··· DATA PROVIDED
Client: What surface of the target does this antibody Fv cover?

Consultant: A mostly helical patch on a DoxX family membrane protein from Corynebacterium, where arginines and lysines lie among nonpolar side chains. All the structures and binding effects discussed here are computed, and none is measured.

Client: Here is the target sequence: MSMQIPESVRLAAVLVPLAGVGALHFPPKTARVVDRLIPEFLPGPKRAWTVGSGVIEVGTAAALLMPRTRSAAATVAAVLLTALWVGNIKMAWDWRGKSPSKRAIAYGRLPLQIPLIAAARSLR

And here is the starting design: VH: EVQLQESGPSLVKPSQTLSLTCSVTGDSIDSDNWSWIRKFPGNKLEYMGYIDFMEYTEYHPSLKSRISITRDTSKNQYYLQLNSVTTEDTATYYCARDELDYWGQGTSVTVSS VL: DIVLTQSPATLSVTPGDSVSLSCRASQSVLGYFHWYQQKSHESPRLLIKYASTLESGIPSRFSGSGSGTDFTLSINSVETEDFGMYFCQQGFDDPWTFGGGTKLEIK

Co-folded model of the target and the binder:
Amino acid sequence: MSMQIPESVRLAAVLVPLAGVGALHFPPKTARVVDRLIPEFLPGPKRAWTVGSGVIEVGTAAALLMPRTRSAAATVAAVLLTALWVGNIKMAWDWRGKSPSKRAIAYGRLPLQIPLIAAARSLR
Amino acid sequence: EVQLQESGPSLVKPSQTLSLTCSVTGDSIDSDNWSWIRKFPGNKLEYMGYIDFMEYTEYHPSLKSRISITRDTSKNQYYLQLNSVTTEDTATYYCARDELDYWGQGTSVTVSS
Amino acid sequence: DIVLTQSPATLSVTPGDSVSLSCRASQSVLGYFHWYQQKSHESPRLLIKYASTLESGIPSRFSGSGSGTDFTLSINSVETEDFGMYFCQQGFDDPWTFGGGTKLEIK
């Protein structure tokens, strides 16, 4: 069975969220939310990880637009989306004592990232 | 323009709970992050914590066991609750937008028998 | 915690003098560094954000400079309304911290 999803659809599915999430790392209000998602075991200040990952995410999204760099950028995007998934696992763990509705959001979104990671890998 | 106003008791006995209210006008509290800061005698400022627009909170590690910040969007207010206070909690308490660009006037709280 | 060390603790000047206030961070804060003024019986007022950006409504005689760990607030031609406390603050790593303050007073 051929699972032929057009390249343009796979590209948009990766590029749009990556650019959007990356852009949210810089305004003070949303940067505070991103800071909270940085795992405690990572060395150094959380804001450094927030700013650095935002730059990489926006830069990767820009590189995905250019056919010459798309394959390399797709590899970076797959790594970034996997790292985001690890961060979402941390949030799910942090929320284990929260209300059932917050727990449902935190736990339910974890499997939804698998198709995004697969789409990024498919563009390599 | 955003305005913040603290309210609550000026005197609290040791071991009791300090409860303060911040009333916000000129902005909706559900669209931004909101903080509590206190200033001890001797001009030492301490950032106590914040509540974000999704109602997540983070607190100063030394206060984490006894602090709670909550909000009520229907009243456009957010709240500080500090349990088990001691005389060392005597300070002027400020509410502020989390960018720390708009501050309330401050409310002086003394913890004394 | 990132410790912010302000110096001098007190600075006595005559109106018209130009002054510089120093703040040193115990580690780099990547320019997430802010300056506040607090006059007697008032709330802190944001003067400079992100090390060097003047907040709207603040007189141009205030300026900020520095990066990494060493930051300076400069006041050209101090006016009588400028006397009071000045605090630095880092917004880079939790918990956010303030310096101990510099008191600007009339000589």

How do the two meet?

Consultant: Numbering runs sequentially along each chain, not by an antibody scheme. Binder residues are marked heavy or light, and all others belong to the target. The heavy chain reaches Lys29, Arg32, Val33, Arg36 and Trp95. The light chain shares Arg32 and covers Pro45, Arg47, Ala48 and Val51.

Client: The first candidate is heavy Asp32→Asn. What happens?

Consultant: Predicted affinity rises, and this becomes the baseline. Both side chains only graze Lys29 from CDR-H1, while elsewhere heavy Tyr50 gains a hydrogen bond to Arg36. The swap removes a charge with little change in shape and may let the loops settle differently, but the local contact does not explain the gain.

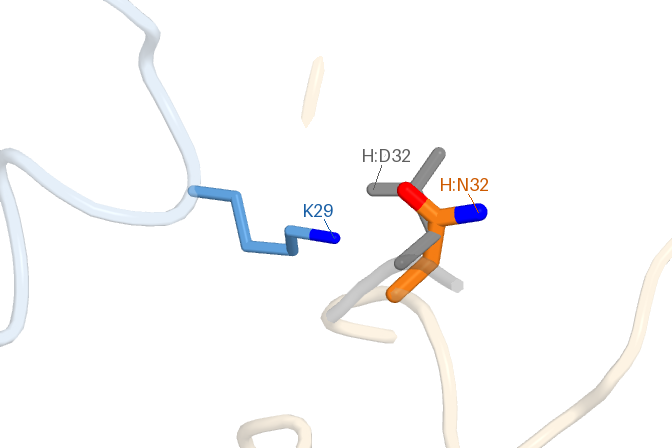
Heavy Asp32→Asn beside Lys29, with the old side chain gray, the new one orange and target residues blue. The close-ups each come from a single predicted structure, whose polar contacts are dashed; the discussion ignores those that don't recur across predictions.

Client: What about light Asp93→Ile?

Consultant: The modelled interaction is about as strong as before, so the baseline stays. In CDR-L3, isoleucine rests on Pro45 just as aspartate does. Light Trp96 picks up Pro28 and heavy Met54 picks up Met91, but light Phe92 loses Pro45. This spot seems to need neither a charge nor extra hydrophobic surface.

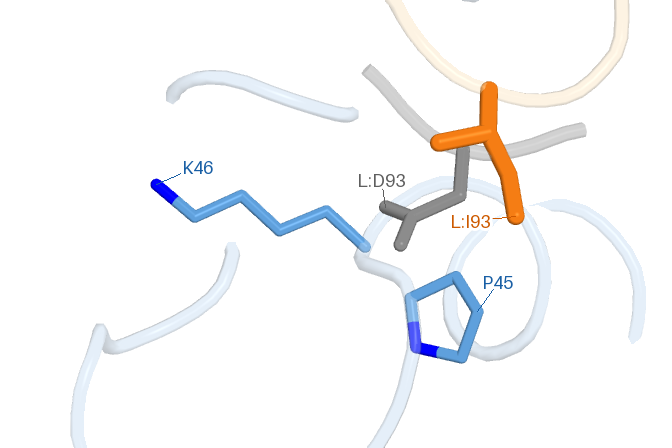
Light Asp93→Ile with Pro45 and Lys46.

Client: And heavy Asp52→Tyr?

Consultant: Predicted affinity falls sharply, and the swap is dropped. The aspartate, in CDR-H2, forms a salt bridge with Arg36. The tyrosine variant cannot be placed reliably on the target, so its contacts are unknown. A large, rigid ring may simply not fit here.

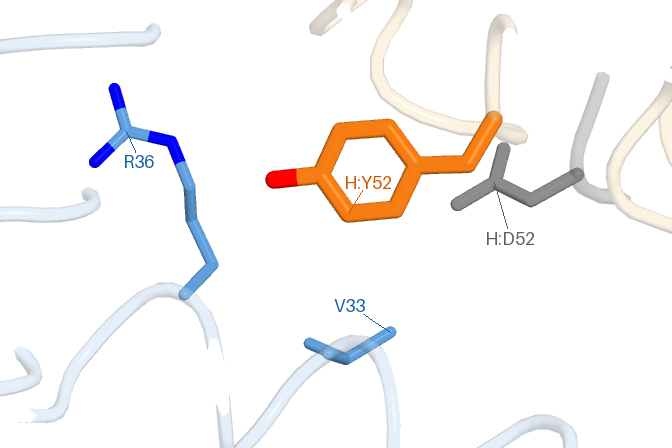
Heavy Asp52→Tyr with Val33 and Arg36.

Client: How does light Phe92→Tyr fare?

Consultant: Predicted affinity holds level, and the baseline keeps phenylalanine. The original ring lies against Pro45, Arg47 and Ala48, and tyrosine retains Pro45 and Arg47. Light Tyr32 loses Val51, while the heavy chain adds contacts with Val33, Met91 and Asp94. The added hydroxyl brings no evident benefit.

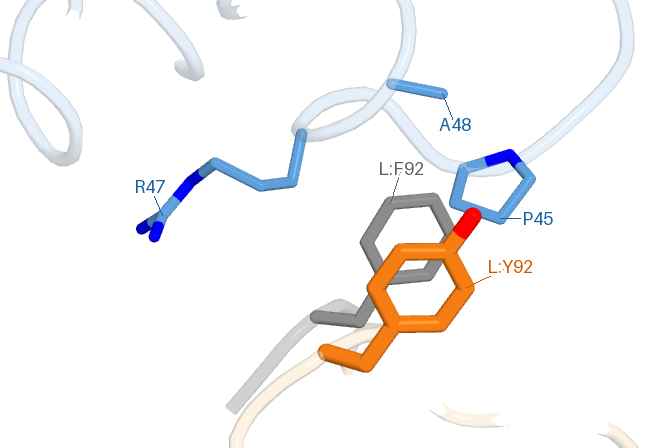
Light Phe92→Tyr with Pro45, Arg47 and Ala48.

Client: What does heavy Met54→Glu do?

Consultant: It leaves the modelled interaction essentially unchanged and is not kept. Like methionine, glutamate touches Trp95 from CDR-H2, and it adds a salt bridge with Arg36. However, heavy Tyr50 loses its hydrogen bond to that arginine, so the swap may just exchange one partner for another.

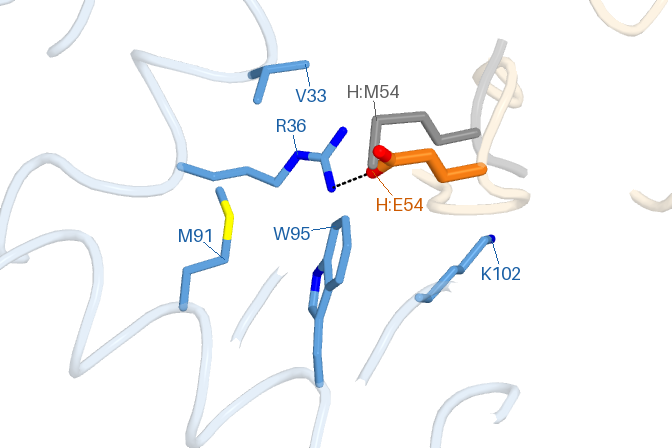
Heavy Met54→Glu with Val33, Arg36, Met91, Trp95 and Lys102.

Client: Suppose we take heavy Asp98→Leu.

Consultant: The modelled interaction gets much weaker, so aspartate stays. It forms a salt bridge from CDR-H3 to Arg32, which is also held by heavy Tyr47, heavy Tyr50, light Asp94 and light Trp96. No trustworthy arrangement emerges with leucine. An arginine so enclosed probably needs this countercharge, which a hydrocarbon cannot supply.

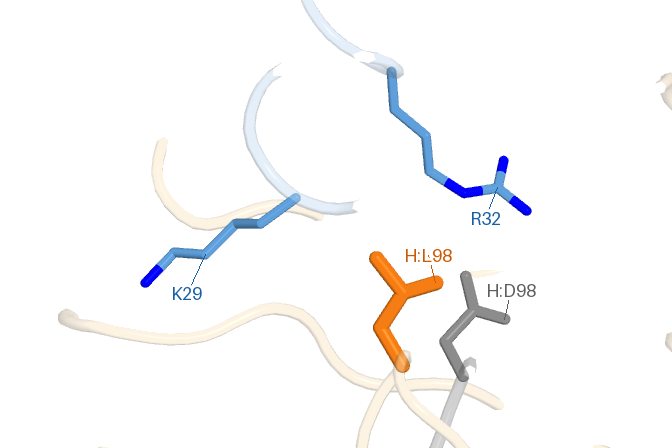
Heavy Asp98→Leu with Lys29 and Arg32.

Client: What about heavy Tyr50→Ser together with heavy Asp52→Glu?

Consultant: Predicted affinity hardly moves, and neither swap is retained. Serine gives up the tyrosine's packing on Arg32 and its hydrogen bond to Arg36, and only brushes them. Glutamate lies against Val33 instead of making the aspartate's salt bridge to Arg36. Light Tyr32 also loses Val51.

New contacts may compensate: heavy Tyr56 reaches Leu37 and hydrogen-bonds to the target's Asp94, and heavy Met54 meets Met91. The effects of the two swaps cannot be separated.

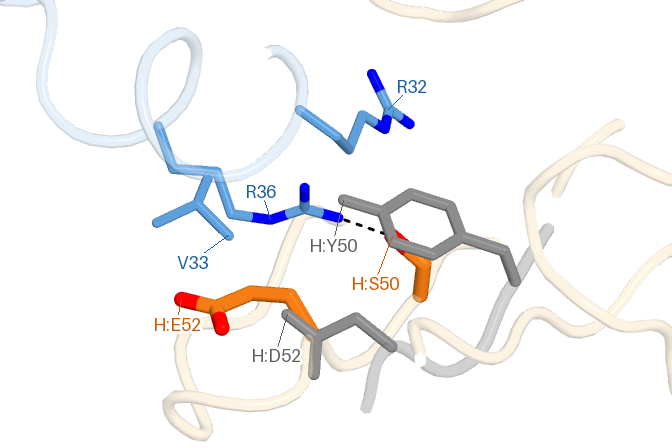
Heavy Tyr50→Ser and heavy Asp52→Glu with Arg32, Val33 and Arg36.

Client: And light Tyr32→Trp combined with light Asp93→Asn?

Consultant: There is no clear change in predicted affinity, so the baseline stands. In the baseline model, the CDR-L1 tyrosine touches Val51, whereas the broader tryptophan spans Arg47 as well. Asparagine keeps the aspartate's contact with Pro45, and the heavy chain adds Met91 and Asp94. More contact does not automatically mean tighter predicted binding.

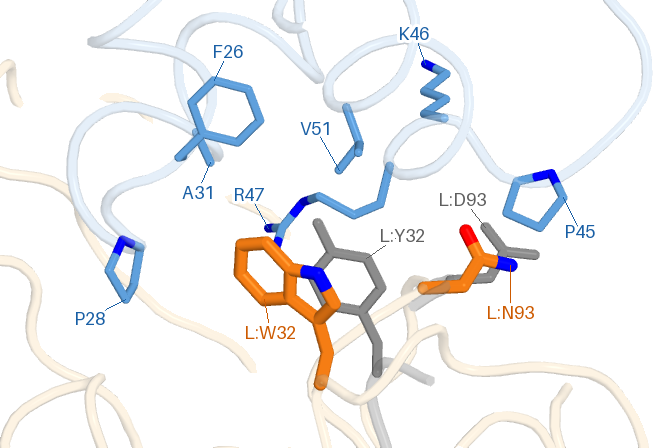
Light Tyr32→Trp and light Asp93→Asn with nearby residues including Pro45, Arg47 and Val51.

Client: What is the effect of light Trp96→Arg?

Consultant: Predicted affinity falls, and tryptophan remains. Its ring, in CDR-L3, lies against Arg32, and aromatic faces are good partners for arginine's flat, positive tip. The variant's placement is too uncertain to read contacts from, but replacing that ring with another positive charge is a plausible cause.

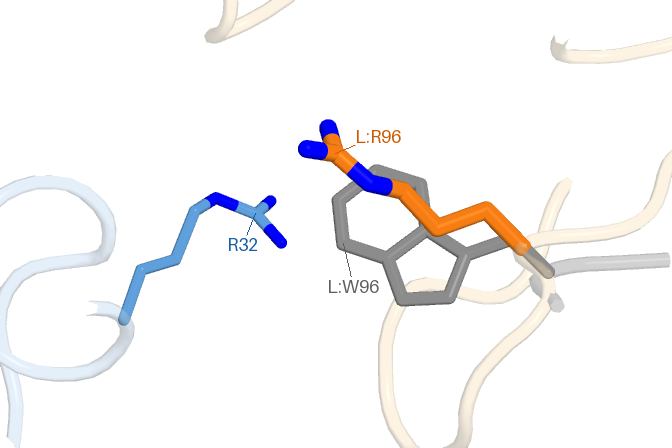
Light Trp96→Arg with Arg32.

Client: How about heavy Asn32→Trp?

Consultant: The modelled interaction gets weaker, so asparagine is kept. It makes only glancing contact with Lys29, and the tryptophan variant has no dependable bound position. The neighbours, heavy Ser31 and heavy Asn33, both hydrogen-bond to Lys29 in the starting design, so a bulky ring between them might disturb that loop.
······
Among the entries above, take the line with "Heavy Asp32→Asn beside", the line with "Consultant: Predicted affinity holds", and all the lines between them, and restate them word for word without pictures.

Heavy Asp32→Asn beside Lys29, with the old side chain gray, the new one orange and target residues blue. The close-ups each come from a single predicted structure, whose polar contacts are dashed; the discussion ignores those that don't recur across predictions.

Client: What about light Asp93→Ile?

Consultant: The modelled interaction is about as strong as before, so the baseline stays. In CDR-L3, isoleucine rests on Pro45 just as aspartate does. Light Trp96 picks up Pro28 and heavy Met54 picks up Met91, but light Phe92 loses Pro45. This spot seems to need neither a charge nor extra hydrophobic surface.

Light Asp93→Ile with Pro45 and Lys46.

Client: And heavy Asp52→Tyr?

Consultant: Predicted affinity falls sharply, and the swap is dropped. The aspartate, in CDR-H2, forms a salt bridge with Arg36. The tyrosine variant cannot be placed reliably on the target, so its contacts are unknown. A large, rigid ring may simply not fit here.

Heavy Asp52→Tyr with Val33 and Arg36.

Client: How does light Phe92→Tyr fare?

Consultant: Predicted affinity holds level, and the baseline keeps phenylalanine. The original ring lies against Pro45, Arg47 and Ala48, and tyrosine retains Pro45 and Arg47. Light Tyr32 loses Val51, while the heavy chain adds contacts with Val33, Met91 and Asp94. The added hydroxyl brings no evident benefit.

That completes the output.